### Work order
Count how many lines below include the string "bonded", and give that number without anything else.

(Collection entries)
== == ==

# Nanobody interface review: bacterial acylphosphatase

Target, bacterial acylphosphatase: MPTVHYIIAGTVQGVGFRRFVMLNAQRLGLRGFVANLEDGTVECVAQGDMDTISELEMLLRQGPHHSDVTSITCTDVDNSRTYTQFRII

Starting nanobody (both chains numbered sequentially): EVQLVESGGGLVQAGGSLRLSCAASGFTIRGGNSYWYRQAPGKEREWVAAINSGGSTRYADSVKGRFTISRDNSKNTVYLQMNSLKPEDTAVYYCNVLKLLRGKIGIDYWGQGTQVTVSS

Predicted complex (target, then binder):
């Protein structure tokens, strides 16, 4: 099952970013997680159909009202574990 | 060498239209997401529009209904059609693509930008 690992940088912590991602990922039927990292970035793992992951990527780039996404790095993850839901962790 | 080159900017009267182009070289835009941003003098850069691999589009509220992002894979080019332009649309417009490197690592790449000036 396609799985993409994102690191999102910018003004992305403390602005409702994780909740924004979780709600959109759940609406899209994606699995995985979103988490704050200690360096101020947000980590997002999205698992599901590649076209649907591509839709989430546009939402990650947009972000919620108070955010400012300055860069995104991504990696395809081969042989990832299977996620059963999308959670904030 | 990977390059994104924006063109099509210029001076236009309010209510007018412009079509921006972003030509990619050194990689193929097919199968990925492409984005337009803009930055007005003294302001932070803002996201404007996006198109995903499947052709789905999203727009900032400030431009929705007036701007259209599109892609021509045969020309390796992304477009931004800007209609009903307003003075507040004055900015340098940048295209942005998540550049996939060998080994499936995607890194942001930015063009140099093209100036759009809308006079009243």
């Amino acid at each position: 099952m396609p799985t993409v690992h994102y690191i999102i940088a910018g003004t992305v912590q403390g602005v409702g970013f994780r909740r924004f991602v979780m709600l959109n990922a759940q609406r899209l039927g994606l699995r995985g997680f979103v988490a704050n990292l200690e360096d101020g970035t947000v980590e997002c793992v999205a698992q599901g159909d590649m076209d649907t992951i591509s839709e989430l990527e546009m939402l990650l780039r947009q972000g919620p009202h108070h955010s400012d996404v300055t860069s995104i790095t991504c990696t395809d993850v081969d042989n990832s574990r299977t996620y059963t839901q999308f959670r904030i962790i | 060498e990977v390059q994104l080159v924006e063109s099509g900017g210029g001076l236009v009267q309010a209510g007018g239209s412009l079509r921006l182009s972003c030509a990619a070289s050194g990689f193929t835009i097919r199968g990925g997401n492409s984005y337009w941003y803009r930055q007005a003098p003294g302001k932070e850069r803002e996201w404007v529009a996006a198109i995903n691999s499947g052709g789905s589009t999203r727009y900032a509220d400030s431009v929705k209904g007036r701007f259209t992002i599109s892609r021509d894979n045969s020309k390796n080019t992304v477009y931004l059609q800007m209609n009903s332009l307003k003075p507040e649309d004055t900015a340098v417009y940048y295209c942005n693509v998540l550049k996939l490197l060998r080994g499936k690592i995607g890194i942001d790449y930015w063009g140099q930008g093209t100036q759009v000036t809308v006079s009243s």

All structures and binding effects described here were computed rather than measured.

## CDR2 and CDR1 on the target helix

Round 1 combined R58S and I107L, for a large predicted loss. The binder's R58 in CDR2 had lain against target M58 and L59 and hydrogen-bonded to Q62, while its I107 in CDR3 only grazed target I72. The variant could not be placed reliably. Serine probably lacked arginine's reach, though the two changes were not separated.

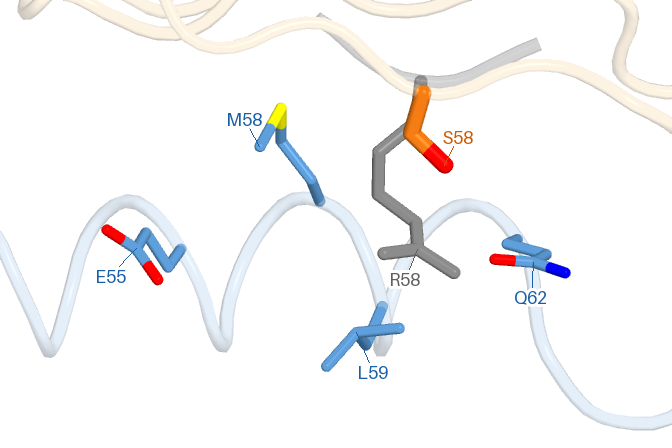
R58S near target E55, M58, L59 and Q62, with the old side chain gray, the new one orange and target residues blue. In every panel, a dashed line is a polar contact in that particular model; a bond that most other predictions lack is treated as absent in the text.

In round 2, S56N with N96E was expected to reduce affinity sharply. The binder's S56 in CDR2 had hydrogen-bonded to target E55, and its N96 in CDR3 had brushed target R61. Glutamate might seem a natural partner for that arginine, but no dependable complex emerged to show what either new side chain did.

== == ==

### Exercise solution
2